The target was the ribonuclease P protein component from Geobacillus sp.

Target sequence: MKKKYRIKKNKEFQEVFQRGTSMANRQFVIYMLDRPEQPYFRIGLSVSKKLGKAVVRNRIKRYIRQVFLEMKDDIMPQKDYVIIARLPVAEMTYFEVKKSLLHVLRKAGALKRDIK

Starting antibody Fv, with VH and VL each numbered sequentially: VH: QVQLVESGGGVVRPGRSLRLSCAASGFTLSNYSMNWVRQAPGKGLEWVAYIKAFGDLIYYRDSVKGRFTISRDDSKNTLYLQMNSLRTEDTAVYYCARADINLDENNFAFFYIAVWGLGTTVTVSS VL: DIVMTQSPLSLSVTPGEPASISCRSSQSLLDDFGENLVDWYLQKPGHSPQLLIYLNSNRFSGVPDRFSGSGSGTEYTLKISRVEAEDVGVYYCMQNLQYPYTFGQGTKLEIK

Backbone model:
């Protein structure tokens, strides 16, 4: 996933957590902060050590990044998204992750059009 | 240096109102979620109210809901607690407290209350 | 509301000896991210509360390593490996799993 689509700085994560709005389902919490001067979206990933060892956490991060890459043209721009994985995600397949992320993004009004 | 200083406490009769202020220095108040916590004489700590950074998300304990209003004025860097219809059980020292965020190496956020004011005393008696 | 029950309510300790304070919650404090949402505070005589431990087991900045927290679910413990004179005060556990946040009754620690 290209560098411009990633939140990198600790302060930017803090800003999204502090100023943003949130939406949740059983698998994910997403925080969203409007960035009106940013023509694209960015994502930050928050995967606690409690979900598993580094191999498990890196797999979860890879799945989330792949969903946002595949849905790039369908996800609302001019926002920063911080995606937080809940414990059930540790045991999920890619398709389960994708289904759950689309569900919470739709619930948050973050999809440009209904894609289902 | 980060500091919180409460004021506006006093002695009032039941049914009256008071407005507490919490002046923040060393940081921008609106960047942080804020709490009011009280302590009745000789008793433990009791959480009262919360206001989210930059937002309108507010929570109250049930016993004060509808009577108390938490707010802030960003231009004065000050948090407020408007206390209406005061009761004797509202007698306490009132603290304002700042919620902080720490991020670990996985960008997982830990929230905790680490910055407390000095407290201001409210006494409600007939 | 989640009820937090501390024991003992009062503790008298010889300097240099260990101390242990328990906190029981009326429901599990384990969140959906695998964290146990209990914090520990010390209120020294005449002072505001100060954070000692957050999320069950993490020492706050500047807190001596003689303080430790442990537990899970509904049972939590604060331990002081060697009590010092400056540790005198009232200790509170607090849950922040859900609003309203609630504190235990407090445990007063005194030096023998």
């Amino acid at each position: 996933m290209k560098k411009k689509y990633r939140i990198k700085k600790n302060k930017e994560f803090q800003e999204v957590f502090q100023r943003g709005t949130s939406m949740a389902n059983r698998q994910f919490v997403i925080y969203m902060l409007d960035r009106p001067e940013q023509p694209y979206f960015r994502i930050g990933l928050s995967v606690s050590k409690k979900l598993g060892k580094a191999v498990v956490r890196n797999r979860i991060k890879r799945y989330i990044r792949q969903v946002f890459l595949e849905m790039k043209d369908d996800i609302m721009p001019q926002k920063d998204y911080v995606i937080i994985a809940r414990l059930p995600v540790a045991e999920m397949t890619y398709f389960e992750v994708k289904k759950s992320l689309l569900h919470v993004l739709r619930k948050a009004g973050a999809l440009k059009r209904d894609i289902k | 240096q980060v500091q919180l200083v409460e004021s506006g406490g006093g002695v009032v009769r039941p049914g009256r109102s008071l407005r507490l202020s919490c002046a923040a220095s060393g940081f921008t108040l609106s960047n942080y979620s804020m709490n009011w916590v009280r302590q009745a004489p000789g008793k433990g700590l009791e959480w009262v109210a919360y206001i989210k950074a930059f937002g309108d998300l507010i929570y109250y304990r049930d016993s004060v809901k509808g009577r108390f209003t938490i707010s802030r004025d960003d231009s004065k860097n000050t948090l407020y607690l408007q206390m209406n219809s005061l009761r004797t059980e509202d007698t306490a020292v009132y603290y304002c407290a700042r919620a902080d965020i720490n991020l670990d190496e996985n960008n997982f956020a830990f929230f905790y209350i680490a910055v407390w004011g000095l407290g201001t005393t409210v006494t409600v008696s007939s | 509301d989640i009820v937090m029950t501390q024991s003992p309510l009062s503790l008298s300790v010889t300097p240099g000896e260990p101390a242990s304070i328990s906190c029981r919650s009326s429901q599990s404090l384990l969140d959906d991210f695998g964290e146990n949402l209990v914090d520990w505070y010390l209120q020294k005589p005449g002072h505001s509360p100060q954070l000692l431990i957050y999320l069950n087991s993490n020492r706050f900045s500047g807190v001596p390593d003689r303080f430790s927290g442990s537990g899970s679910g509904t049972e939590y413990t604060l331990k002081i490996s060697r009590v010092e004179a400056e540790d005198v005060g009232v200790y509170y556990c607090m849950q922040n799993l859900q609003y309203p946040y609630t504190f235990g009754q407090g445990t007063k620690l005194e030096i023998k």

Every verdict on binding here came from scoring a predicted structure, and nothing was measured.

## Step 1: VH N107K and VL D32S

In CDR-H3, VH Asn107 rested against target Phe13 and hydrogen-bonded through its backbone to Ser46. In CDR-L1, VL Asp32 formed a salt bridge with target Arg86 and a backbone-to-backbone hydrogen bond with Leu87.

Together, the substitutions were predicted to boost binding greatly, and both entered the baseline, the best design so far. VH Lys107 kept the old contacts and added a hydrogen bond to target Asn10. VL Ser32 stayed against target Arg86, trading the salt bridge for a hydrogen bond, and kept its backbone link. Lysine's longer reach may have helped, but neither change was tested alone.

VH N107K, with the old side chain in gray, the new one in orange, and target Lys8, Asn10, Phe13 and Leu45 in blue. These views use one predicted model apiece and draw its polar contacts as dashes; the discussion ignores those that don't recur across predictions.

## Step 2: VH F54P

■ Problem to work on:
Only a number is wanted here: how many lines of the data hold the string "salt".

■ Output of the exercise:
2